**Exercise prompt**
Starting at the line that contains "Every outcome here", write out each line through the end of the data below, exactly as it stands. Skip any pictures.

**Dataset records**
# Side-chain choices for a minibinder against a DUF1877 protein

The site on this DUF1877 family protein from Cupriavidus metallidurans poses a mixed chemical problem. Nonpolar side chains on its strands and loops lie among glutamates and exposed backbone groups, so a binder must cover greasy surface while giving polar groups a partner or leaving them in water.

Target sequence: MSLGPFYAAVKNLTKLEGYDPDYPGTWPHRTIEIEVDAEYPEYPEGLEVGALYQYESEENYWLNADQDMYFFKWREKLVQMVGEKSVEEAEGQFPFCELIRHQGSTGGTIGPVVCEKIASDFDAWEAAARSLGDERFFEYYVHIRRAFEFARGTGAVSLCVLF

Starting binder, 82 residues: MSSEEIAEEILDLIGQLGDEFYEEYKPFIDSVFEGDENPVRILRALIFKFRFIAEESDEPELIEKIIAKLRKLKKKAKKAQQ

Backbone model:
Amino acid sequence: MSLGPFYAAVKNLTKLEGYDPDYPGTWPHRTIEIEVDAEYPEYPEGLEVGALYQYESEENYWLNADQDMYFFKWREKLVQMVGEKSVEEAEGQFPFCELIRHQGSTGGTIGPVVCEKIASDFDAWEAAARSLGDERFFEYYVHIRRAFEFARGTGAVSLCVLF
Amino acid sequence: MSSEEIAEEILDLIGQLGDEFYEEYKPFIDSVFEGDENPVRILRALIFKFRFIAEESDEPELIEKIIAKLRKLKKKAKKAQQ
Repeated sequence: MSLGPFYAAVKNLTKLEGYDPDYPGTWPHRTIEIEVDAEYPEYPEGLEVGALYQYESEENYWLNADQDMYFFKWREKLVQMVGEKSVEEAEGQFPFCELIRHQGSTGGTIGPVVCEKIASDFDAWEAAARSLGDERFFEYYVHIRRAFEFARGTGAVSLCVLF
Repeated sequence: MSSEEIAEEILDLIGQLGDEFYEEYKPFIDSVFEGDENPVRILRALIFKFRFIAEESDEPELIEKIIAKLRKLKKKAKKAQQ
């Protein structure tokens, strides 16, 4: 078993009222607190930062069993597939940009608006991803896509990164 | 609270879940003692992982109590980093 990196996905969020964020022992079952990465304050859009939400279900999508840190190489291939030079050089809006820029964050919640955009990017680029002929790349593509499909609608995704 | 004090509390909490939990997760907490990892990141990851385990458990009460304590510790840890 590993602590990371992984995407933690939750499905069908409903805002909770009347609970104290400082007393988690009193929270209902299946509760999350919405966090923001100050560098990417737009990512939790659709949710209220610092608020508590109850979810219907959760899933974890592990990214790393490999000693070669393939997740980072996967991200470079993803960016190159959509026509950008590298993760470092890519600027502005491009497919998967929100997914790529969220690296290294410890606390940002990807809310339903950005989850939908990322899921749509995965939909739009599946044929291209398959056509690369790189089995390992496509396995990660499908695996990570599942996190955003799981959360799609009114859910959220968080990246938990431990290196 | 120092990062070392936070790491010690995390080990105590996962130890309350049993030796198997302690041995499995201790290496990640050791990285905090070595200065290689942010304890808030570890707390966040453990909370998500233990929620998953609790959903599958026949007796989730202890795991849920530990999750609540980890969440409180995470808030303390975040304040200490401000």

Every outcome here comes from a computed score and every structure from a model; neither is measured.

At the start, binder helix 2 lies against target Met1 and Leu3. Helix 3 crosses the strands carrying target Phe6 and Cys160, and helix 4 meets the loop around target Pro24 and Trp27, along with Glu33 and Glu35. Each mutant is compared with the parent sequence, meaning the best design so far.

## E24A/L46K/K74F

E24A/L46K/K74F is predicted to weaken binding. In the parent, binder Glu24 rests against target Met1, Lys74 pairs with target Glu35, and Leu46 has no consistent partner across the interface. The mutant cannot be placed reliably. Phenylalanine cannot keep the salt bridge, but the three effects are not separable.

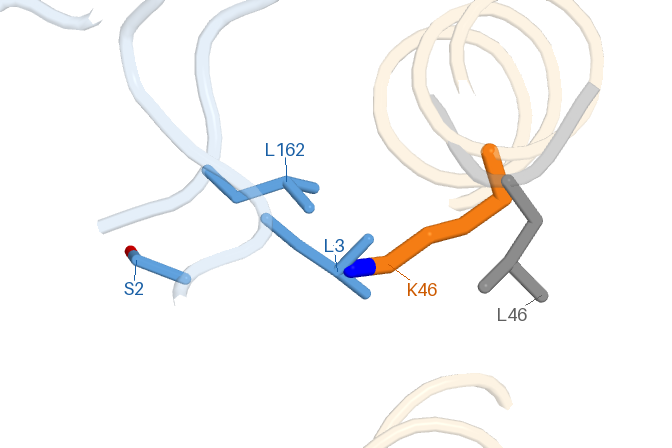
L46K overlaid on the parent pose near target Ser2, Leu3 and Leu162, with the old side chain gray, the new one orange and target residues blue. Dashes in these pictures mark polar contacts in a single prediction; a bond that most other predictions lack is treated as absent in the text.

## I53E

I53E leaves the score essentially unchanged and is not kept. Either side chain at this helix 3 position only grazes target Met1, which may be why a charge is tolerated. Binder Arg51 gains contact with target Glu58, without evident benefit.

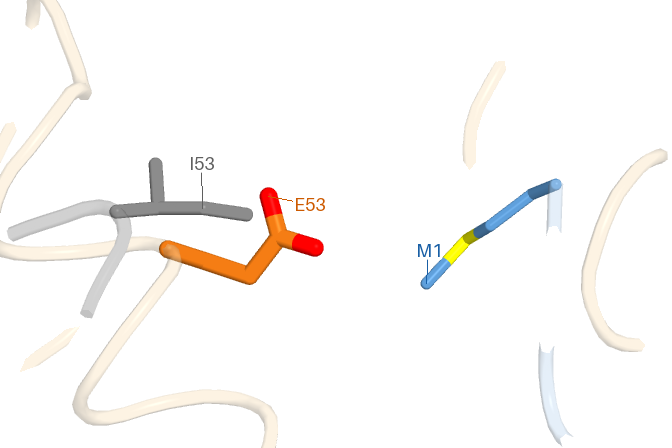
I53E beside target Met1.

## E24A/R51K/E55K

**Task solution**
Every outcome here comes from a computed score and every structure from a model; neither is measured.

At the start, binder helix 2 lies against target Met1 and Leu3. Helix 3 crosses the strands carrying target Phe6 and Cys160, and helix 4 meets the loop around target Pro24 and Trp27, along with Glu33 and Glu35. Each mutant is compared with the parent sequence, meaning the best design so far.

## E24A/L46K/K74F

E24A/L46K/K74F is predicted to weaken binding. In the parent, binder Glu24 rests against target Met1, Lys74 pairs with target Glu35, and Leu46 has no consistent partner across the interface. The mutant cannot be placed reliably. Phenylalanine cannot keep the salt bridge, but the three effects are not separable.

L46K overlaid on the parent pose near target Ser2, Leu3 and Leu162, with the old side chain gray, the new one orange and target residues blue. Dashes in these pictures mark polar contacts in a single prediction; a bond that most other predictions lack is treated as absent in the text.

## I53E

I53E leaves the score essentially unchanged and is not kept. Either side chain at this helix 3 position only grazes target Met1, which may be why a charge is tolerated. Binder Arg51 gains contact with target Glu58, without evident benefit.

I53E beside target Met1.

## E24A/R51K/E55K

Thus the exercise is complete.